Published: 8-Oct-2007

Industry group France Biotech believes that 2007 will be a record year in terms of investment in domestic biotech companies, with Euro 623m invested up to September.


Industry group France Biotech believes that 2007 will be a record year in terms of investment in domestic biotech companies, with Euro 623m invested up to September.

According to data from France Biotech, investment in biotech companies has increased by 60% compared with the 2006 figure of €388m.

The increase in investments in biotech companies, already very significant in 2006 (only €167m was invested in 2005), is explained in particular by a stock exchange listing phase relaunched at the end of 2005, with operations carried out by BioAlliance Pharma and ExonHit Therapeutics and then, in 2006, by Genfit and Innate Pharma.

In 2007, five companies have already completed their listing on the stock exchange: Cellectis, Metabolic Explorer, Genoway, Vivalis and Zeta Biotech.

By mid-September, 14 French biotech companies were listed (including Flamel Technologies on the Nasdaq) compared with four at the beginning of 2005.

France Biotech also says that employment in biotech companies increased by 10% between 2005 and 2006, with a high proportion of jobs still in r&d (68%). The effect of the young innovative company (JEI) status, for which France Biotech campaigned hard, "remains convincing after three years of application", the association says.
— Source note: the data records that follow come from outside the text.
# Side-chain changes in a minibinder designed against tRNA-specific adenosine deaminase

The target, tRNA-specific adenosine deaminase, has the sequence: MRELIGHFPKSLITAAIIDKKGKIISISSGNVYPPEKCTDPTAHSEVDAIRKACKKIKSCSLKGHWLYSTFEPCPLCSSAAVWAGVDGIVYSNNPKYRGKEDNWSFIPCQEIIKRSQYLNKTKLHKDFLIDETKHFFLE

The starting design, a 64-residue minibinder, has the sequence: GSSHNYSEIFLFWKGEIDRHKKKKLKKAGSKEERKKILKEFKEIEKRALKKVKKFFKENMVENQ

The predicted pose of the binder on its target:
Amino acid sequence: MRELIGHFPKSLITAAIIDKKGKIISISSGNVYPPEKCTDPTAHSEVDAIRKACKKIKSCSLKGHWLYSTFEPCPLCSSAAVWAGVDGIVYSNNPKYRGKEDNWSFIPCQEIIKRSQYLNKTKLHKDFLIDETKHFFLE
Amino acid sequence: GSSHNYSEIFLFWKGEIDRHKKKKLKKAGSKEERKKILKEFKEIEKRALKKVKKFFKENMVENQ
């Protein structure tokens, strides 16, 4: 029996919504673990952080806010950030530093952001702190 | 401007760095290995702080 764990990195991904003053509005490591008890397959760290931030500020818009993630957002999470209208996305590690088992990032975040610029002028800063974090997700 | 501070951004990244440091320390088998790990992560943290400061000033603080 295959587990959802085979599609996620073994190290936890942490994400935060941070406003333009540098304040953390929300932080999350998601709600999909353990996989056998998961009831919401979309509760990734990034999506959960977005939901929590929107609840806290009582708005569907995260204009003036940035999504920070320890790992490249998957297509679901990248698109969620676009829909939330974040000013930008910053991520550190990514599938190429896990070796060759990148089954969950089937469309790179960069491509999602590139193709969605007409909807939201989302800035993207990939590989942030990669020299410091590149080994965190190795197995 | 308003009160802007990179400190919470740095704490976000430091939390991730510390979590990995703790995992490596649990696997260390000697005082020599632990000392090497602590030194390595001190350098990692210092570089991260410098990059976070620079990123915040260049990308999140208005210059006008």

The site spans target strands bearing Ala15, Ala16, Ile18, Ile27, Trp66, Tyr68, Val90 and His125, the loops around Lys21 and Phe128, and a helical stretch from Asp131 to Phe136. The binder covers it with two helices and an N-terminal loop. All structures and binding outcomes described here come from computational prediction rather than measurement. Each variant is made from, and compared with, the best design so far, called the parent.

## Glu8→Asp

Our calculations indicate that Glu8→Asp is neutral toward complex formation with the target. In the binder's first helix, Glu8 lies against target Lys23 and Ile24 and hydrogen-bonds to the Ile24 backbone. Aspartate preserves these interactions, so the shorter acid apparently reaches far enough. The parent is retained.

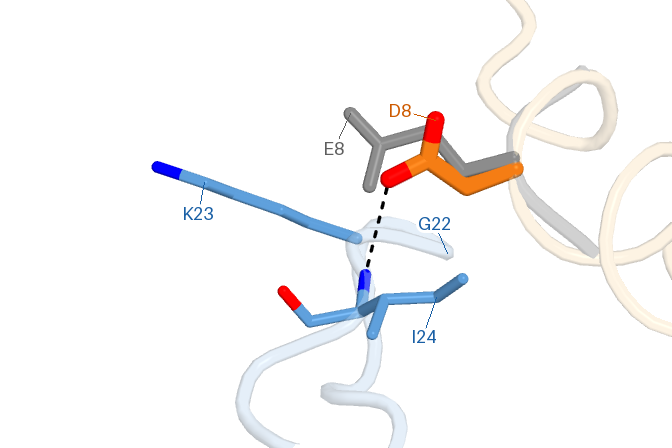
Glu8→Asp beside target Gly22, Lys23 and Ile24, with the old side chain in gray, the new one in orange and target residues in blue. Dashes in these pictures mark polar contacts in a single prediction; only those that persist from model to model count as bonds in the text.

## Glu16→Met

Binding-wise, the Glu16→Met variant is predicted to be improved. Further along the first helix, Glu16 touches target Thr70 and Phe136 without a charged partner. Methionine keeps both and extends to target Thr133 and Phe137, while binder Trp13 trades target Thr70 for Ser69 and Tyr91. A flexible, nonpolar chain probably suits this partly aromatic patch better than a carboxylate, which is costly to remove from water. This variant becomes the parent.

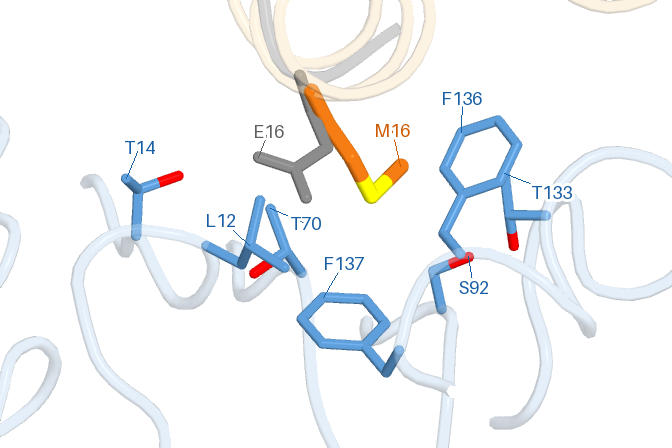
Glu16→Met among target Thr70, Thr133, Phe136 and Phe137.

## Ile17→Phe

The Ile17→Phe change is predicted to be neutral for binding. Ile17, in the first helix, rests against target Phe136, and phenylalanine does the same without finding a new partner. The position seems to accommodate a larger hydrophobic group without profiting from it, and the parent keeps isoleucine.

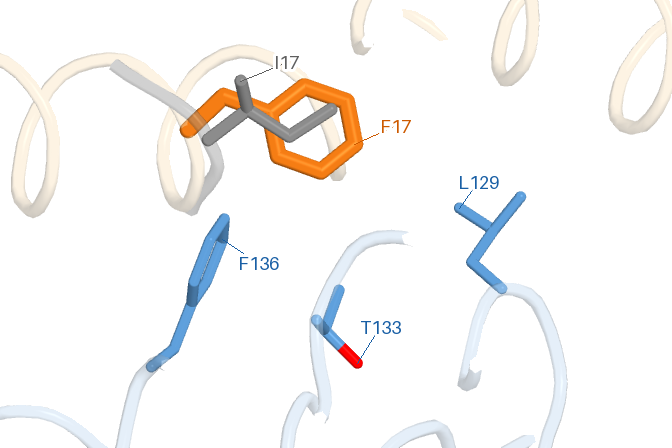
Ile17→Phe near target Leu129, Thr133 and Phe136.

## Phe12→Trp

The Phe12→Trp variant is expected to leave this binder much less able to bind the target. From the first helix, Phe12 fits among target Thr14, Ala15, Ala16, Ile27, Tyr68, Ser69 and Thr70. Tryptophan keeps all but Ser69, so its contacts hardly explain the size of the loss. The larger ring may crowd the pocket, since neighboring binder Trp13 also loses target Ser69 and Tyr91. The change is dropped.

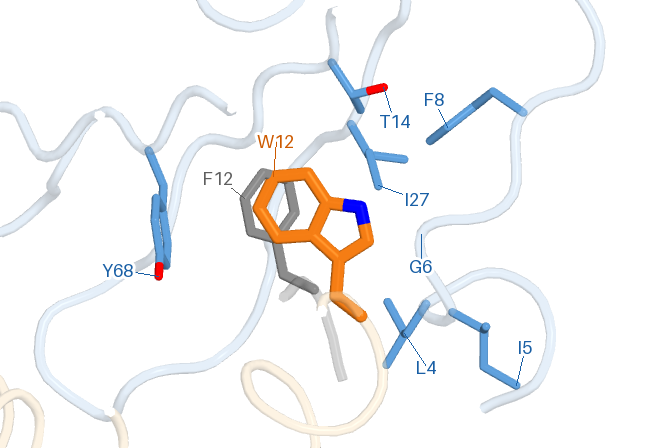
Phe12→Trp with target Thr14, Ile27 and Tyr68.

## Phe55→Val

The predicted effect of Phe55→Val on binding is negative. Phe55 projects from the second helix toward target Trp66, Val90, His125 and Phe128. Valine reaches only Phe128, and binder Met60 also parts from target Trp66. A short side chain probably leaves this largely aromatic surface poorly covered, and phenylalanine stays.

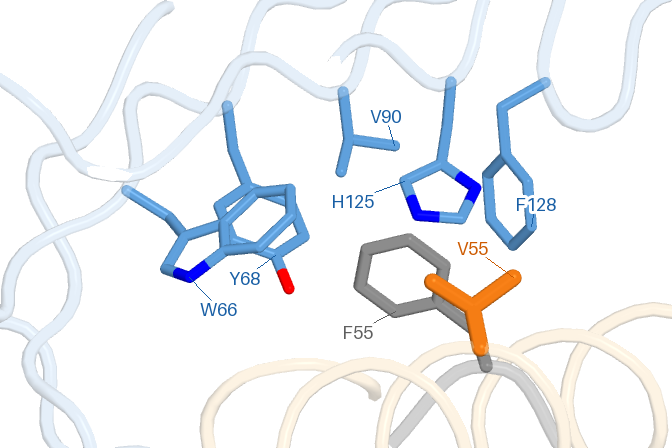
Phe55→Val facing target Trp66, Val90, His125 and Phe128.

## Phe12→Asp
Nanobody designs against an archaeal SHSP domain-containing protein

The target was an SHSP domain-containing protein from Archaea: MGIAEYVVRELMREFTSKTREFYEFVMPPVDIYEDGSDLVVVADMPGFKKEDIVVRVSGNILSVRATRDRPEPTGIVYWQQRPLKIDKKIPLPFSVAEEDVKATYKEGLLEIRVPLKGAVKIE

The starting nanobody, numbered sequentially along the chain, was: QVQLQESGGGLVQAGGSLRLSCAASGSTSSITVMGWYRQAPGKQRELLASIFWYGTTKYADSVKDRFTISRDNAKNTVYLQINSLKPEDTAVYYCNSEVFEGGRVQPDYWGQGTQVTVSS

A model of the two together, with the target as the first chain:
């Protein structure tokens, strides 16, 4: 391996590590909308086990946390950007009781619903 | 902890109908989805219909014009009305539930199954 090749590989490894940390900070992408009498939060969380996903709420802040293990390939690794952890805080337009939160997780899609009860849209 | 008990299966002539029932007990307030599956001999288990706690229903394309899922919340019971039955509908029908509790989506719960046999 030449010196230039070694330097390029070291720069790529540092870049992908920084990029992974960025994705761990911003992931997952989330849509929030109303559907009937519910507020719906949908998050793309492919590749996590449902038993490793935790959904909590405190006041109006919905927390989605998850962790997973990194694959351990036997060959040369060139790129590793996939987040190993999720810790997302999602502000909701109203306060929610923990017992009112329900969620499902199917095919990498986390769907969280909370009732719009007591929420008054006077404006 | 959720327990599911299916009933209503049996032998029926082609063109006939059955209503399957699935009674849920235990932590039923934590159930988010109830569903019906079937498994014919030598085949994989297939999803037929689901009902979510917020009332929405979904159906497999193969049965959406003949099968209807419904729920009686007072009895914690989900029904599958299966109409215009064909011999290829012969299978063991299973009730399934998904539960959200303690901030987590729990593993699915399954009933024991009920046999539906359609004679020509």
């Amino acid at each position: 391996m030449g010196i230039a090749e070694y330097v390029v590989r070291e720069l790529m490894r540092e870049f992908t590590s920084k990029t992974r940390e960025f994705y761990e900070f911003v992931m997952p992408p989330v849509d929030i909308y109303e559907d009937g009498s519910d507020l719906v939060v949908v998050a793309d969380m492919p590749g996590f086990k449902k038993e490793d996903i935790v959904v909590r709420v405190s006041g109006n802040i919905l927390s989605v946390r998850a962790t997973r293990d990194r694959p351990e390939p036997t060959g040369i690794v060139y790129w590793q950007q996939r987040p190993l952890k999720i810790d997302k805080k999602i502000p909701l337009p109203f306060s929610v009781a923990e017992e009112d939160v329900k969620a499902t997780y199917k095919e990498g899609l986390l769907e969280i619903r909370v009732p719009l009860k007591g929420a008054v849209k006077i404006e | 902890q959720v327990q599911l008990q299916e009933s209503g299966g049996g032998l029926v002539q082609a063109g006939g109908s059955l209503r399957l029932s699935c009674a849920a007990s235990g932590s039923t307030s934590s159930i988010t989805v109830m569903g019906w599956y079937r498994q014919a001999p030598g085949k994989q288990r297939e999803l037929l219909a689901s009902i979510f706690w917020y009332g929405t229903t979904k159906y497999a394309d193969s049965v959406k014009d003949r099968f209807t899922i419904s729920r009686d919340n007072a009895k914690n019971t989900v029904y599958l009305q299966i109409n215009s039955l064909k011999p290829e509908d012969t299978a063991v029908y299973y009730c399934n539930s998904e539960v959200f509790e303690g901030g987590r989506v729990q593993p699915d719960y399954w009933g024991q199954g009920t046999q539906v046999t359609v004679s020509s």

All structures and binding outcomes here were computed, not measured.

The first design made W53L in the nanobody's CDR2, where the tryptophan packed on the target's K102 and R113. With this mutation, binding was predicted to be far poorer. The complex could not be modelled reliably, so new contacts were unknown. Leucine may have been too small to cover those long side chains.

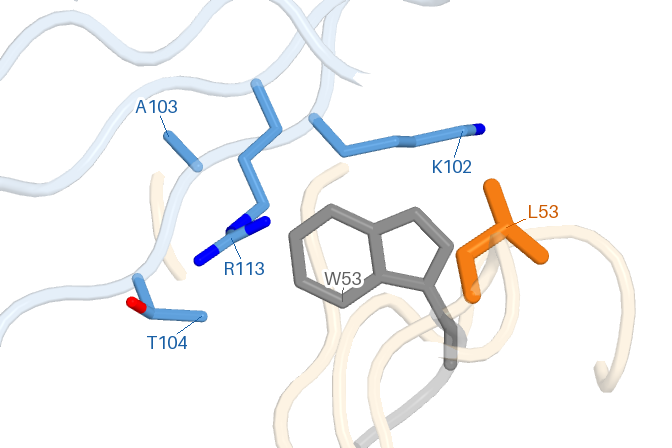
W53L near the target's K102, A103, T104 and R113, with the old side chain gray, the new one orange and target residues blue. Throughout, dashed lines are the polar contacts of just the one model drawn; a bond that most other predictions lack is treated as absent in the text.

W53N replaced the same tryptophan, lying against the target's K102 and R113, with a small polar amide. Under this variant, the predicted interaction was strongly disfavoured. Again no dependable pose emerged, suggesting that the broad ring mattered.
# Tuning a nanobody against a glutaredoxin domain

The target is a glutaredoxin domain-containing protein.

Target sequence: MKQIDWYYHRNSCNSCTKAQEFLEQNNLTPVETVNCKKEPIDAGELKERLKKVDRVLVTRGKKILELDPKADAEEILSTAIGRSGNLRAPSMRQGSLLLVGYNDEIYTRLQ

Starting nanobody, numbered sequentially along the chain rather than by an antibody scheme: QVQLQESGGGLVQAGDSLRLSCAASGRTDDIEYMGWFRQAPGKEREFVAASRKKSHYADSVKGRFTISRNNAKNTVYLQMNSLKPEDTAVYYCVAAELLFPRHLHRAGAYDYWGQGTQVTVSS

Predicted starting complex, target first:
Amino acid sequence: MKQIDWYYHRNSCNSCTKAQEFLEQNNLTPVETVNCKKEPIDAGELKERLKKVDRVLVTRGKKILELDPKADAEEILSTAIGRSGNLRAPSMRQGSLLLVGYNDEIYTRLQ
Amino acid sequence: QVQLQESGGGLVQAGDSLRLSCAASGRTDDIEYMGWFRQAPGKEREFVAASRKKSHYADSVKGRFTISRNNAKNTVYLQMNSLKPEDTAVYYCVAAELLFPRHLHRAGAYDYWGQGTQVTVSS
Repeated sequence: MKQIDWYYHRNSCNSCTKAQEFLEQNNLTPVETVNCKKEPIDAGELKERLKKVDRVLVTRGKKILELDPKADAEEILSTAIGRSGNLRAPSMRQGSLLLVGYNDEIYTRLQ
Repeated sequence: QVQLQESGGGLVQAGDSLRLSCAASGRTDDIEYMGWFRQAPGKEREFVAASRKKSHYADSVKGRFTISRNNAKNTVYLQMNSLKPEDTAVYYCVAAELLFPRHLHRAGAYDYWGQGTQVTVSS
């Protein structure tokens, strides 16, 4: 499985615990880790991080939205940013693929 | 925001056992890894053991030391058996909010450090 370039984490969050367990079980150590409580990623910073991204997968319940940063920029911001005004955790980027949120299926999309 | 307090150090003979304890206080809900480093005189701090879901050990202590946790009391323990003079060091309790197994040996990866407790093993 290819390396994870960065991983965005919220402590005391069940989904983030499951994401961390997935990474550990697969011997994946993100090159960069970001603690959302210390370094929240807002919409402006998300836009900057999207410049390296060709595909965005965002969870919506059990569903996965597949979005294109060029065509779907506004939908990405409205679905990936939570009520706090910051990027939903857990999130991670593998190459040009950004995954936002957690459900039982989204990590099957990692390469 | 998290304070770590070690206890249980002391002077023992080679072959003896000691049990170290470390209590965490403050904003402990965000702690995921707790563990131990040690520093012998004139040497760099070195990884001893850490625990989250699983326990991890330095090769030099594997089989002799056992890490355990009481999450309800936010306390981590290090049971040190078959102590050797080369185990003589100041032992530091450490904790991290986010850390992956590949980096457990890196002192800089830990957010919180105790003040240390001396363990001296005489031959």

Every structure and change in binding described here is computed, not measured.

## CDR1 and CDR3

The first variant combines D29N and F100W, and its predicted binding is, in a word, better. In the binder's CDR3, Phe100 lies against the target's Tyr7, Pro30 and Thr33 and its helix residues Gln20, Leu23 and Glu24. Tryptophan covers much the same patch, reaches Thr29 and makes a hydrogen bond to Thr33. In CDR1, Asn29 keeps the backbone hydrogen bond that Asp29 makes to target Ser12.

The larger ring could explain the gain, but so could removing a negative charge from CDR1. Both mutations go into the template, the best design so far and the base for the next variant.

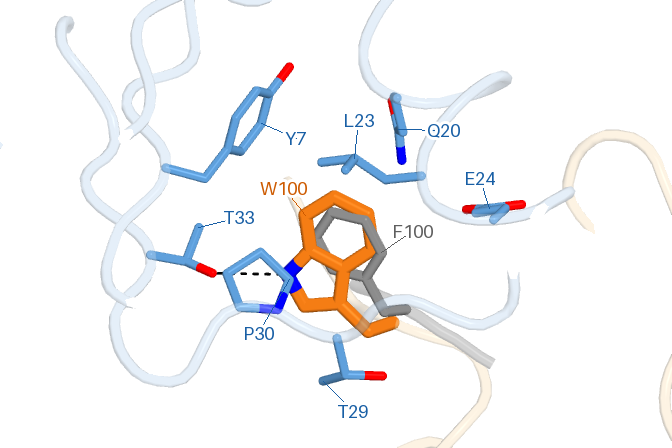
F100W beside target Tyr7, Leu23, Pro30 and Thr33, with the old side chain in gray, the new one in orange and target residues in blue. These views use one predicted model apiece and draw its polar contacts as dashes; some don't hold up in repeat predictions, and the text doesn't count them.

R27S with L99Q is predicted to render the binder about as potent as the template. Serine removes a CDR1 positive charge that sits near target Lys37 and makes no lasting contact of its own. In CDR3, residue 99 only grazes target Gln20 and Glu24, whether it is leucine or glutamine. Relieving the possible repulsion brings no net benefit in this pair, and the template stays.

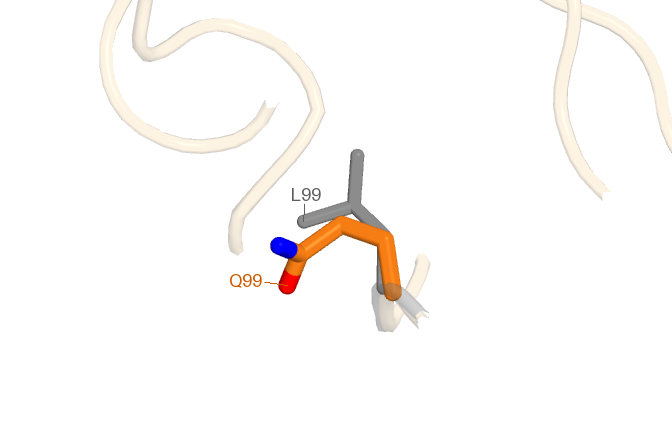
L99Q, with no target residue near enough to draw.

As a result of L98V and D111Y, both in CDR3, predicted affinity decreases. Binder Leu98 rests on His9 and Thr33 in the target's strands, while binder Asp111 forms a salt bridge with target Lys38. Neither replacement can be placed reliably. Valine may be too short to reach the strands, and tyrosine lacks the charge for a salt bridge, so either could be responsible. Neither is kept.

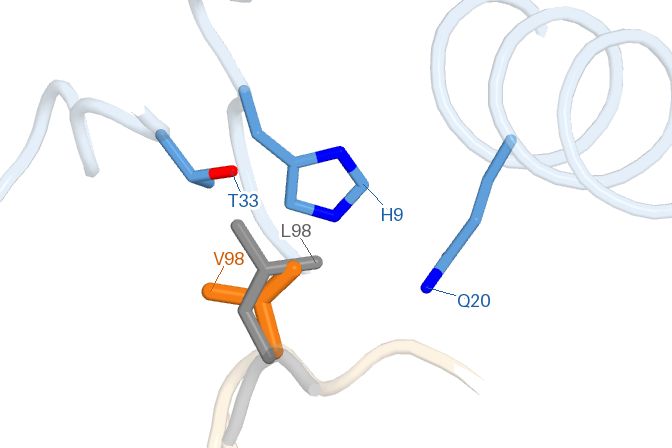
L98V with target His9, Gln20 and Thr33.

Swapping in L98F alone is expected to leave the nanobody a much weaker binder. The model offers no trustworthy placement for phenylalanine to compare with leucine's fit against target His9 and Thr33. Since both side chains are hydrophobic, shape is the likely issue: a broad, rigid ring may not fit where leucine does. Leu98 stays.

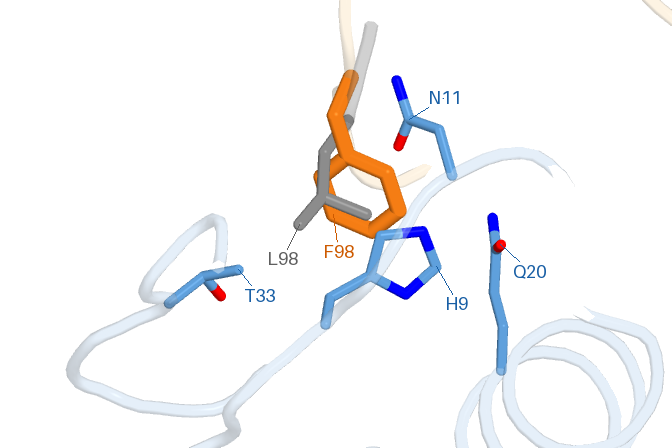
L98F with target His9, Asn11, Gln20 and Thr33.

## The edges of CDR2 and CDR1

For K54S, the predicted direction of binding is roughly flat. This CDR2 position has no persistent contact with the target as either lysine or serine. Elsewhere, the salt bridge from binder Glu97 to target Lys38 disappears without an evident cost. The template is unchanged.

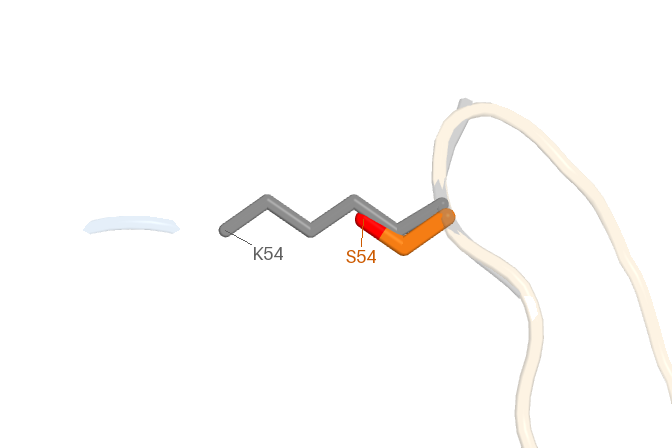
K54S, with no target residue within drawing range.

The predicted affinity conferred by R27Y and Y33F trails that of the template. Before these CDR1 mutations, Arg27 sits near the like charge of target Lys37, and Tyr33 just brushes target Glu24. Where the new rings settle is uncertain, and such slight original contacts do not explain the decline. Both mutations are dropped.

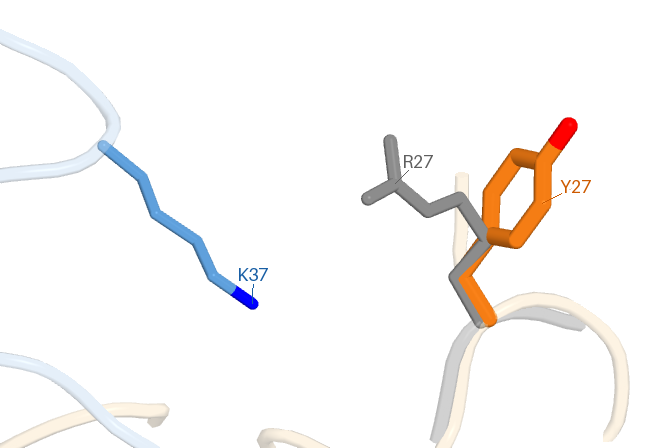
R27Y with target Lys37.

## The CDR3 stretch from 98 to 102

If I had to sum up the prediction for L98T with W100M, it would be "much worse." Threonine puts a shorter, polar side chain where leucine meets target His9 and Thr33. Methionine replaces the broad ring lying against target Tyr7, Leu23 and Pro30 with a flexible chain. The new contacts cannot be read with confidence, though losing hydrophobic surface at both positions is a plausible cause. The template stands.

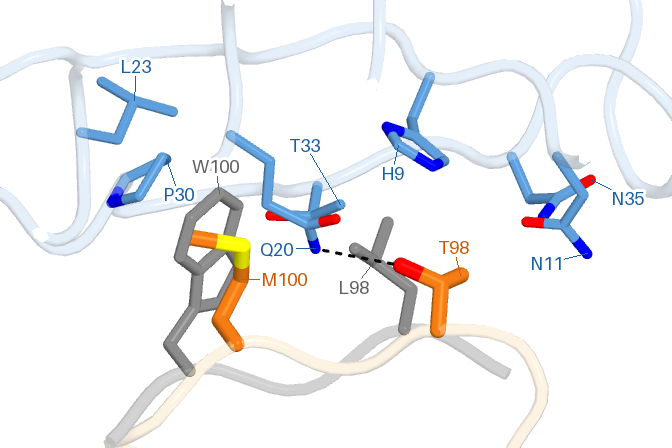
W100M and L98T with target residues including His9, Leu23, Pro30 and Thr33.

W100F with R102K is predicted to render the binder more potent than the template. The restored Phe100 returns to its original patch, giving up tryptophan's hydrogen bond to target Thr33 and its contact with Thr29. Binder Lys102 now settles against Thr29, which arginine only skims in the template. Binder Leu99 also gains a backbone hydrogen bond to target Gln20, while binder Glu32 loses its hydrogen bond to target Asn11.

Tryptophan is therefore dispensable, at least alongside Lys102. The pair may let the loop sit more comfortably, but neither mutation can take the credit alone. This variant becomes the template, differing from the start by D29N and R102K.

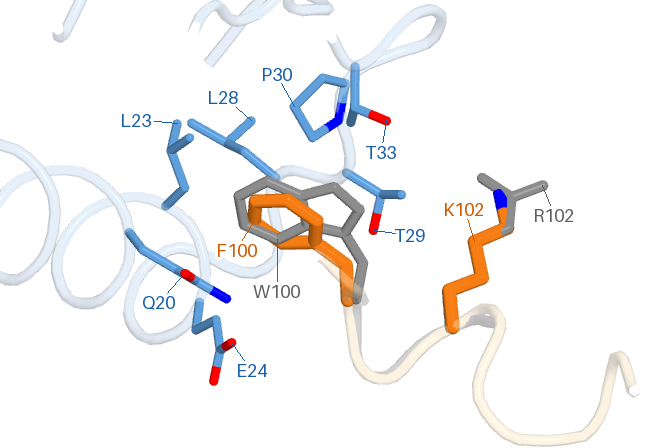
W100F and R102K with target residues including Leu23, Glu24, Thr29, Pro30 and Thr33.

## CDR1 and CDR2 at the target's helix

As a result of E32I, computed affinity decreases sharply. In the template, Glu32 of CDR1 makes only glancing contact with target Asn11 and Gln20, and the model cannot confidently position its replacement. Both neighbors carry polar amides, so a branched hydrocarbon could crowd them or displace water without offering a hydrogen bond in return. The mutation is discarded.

The JEI status ensures that companies are exempt from social charges for personnel involved in r&d projects, providing they maintain r&d expenditure at more than 15% of their total expenditure. This status has been adopted by some 340 biotech companies. Thanks to the exemptions, three quarters of the companies have recruited r&d personnel, launched new r&d projects and bought new equipment.

France Biotech calculates that the state subsidies to SMEs in the biotech sector represented about €150m in 2006, outside of competitivity clusters, which it says created "quite a significant" lever effect. It also notes that a significant number of products are under development in the companies, with 68 products from the 46 SMEs currently in clinical trials, including 41 in Phases II and III.

However, this "slight improvement" should not "disguise the persistent divergence between France and its neighbours", France Biotech emphasises. In fact, France is in the third or even the fourth rank of biotech companies in Europe, with five times fewer companies listed than in the UK and a stock market capitalisation three times lower than that of British biotech companies.

The association therefore believes it is necessary to implement a series of incentive measures, enabling French savings to be mobilised towards innovative SMEs, and to refocus the industrial innovative agency (AII) on these companies and not on the large industrial groups.

The association calls for the status of young listed innovative enterprise (JEIC) to be created and for several reforms of university research to be carried out. It appeals for the national research agency (ANR) to become a "powerful vector of evaluation and financing for scientific research projects".